A nice touch was the German HQ obviously giving Sydney HQ a bit of a verbal blitzkrieg, whereupon in the fog of war a second snowboard arrived. My ethical standards had me return the thing and in no way had anything to do with fearing that Wolfenbüttel might find out I had double-dipped.
I was then barred from that pub — an honour I popped into my CV, under charities.
Back to my ride-on: the local franchise in the previous years had twice attended to it for a repair, quoted me for twenty million bucks and when I politely declined, refused to reassemble it.
A neighbour then reverse engineered the parts and fixed it for a case of sarsaparilla.
But the love-hate relationship with this franchise shop bloomed into glorious hate-hate as I dared to demand basic customer service, complete with a shouting match once.
So, I phoned Europe. Stockholm this time.
Next afternoon, the Australian CEO cut to the chase over the phone: “I’d appreciate the world CEO of my employer to not phone me at 2am in a seething Swedish rage.”
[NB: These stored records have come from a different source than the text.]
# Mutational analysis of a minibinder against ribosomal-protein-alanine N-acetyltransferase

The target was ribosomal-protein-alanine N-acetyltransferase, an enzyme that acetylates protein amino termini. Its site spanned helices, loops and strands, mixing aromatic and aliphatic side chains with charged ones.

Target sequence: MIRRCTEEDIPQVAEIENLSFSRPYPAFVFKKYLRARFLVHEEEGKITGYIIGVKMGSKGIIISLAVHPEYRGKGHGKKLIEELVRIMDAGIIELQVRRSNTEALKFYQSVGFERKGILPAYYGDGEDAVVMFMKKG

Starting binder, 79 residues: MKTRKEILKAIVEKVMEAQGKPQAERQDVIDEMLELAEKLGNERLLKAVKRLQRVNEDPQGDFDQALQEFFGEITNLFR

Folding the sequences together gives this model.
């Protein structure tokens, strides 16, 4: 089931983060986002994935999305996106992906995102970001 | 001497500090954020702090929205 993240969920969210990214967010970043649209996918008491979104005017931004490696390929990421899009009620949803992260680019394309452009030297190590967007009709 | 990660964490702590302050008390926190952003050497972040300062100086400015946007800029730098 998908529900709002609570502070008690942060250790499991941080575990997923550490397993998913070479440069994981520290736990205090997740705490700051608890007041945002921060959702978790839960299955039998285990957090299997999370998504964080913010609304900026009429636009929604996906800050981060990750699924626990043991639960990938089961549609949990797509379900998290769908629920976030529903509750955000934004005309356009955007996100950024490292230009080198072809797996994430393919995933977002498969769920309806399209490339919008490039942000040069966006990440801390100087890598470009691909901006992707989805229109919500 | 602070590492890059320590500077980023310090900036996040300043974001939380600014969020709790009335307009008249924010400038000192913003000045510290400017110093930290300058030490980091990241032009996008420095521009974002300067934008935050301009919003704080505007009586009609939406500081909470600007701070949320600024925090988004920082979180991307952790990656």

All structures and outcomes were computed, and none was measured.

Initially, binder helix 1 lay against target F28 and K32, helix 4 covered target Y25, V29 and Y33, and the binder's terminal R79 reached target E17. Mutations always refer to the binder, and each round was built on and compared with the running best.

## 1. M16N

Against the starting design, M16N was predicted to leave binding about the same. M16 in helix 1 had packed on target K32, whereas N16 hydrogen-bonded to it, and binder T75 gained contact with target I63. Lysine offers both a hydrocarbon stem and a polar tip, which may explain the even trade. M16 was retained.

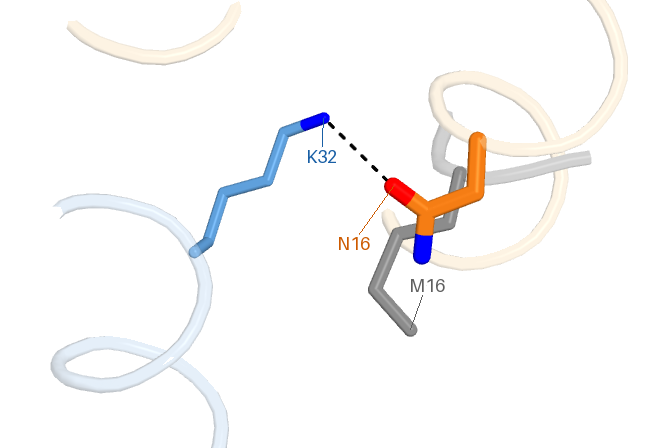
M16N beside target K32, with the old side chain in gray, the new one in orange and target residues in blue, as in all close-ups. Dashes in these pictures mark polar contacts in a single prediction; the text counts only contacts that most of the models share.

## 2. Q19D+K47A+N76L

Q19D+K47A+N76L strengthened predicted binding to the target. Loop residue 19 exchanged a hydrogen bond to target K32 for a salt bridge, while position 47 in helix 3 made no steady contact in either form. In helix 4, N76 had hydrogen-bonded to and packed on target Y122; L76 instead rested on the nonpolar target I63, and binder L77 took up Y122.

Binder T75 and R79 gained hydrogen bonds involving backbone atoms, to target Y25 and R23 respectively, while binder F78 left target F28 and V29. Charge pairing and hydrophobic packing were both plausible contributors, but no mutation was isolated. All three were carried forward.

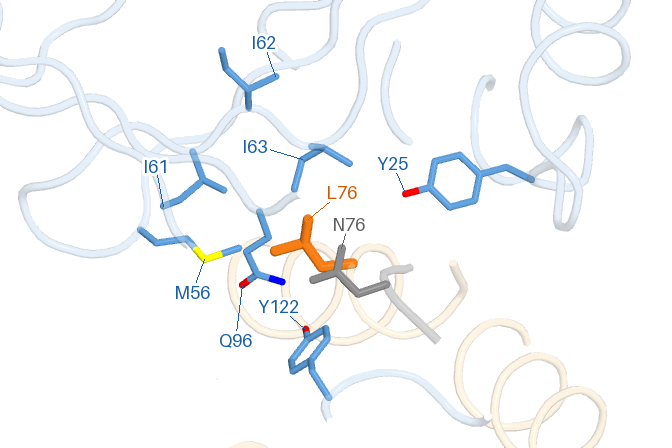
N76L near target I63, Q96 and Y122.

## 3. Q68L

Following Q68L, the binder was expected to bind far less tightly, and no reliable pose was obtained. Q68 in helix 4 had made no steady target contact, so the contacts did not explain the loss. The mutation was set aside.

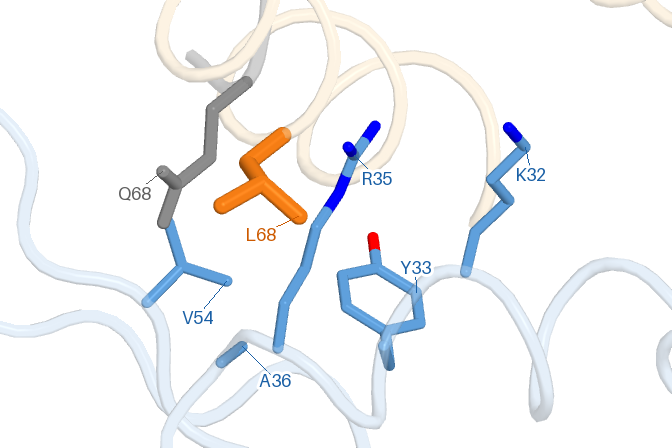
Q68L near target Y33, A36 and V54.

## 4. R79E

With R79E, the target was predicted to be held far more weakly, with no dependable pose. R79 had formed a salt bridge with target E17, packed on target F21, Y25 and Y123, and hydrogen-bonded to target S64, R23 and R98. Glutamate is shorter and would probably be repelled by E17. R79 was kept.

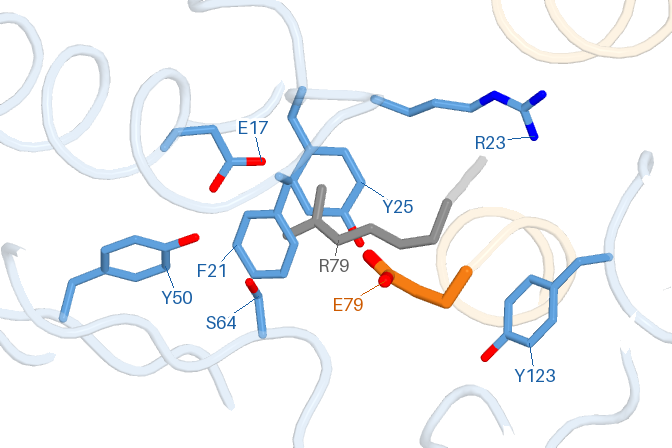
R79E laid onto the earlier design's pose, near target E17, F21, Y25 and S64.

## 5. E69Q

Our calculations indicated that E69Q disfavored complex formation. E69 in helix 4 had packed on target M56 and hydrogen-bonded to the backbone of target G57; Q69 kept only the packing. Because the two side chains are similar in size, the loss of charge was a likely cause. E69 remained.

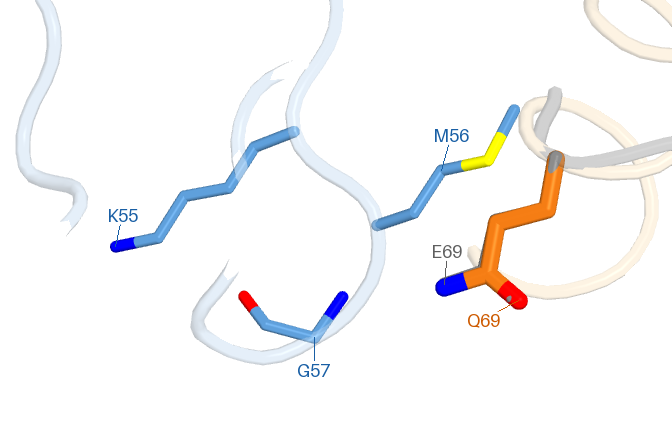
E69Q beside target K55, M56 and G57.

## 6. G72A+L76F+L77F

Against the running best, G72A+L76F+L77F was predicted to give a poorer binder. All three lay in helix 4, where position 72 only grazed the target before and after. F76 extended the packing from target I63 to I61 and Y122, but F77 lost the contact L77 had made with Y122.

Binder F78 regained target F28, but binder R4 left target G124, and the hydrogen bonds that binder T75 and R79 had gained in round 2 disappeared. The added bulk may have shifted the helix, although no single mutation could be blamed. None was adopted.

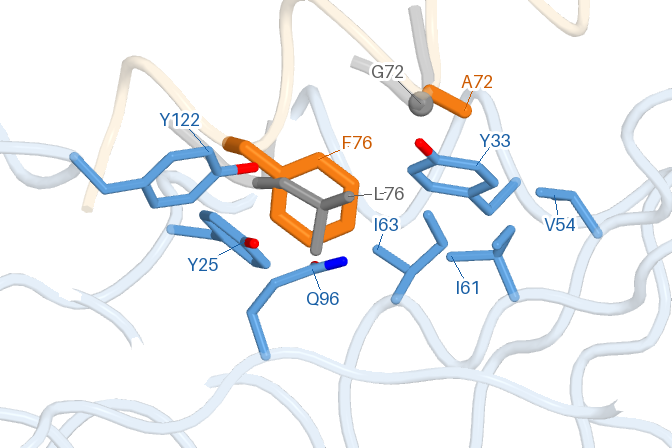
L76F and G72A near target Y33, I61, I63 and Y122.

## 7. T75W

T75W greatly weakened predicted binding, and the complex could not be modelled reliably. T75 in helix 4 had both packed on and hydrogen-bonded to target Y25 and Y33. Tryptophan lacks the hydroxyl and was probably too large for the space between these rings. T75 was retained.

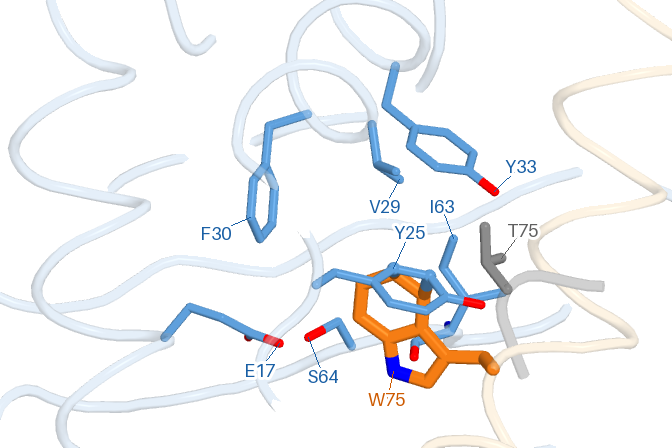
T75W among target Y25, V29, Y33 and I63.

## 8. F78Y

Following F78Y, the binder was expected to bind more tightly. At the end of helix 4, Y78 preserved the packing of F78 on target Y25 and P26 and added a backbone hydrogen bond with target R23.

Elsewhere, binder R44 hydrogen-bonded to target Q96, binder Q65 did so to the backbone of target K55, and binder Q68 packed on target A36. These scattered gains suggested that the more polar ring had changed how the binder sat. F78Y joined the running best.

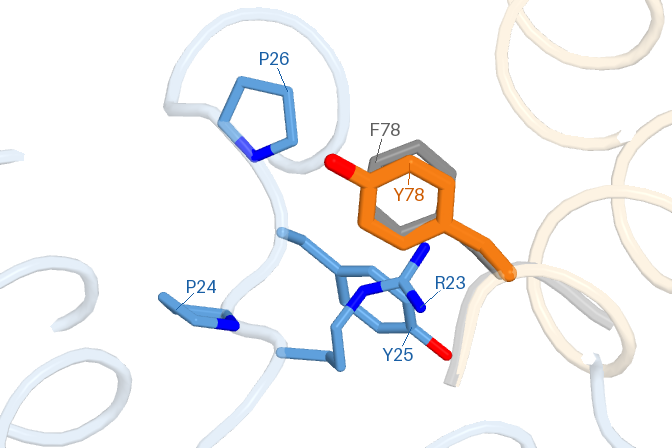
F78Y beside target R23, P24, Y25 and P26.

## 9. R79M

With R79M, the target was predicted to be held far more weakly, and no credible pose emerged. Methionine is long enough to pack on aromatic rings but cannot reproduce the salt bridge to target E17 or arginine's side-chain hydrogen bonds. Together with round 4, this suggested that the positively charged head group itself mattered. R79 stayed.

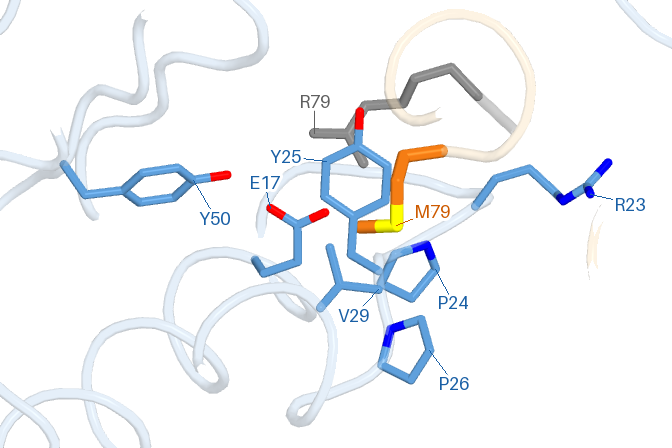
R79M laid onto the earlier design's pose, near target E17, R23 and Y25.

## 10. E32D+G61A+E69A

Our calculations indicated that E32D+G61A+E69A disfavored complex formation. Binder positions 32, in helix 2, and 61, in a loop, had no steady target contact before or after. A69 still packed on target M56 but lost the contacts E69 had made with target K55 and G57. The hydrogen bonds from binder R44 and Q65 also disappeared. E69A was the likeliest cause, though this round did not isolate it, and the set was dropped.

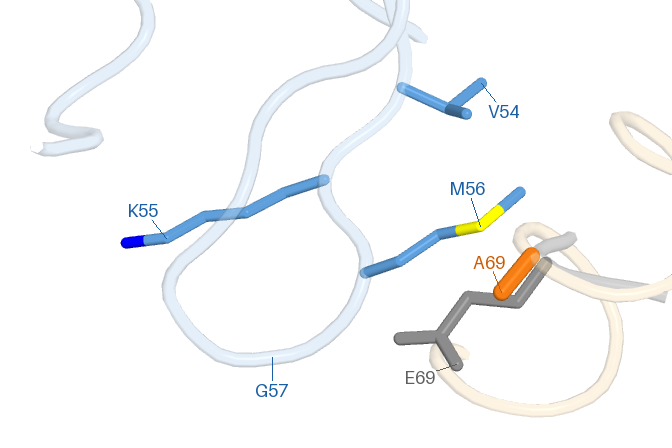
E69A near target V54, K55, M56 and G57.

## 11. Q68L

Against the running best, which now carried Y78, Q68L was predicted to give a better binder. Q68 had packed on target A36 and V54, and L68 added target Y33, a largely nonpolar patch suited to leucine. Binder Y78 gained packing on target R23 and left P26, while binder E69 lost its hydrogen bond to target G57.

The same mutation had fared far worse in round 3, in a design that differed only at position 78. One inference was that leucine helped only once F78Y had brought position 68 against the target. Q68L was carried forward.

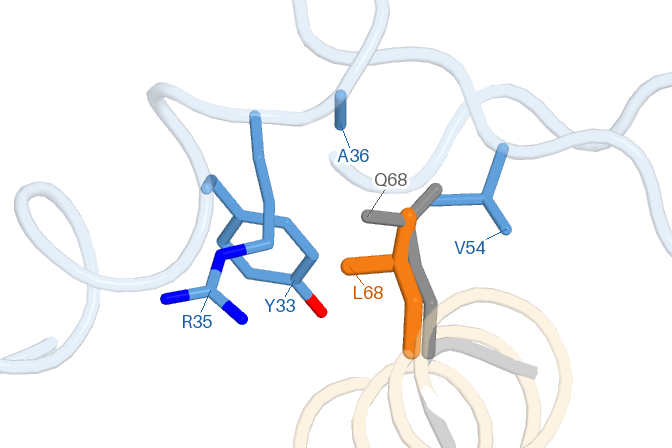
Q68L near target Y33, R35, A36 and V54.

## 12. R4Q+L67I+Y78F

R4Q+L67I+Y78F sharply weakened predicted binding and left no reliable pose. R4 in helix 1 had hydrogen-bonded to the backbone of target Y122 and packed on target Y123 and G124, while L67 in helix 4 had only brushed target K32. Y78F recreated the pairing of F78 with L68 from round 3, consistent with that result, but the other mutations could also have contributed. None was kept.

“I’d appreciate saving my vineyard.”
I got my point across when I found a hole in the frothing CEO’s timeline, complete with its jolly statutory holidays and staff barbecues, when the pulley could indeed have been sent.
Alas, it was too late; but the wooden posts of the now extinct vineyard were perfectly spaced for small paddocks, so we wired it all up and filled it with horses.
The Chinese word ‘wei ji’ brings together two words, each meaning ‘crisis’ and ‘opportunity’; clearly the Chinese have a good bead on positivity, if not on farrier costs.
My point: the Federal Government is now teasing farmers that monopolies on exclusive repairs of machinery may be overruled, giving farmers the ‘right-to-repair’ through other means and agents rather than wait for the machinery’s exclusive expert.
I will applaud if it comes, as much as I applauded old Ronny, my hay-trusser, when his brand-new tractor broke down halfway through baling my crop of thistle and rye.
In the smoke of a bushfire too.
My pesky 600 bales did not compare to this man’s livelihood, especially when he was told he would not get help for two weeks, if his lungs held out.
But salt-of-the-earth and ageless Ronny was also adept, where nothing troubled him that a rubber band, WD40, chewing gum and spit-and-grit couldn’t fix.
All while inhaling eucalyptus smoke.
As he clambered up into the cabin, the engine again roaring, I came running from my one hour among the windrows in the fetal position.
“What was your magic this time, Ron?” I coughed.
“Ice-cream stick and two Band-Aids,” and off he went, disappearing into the blue haze.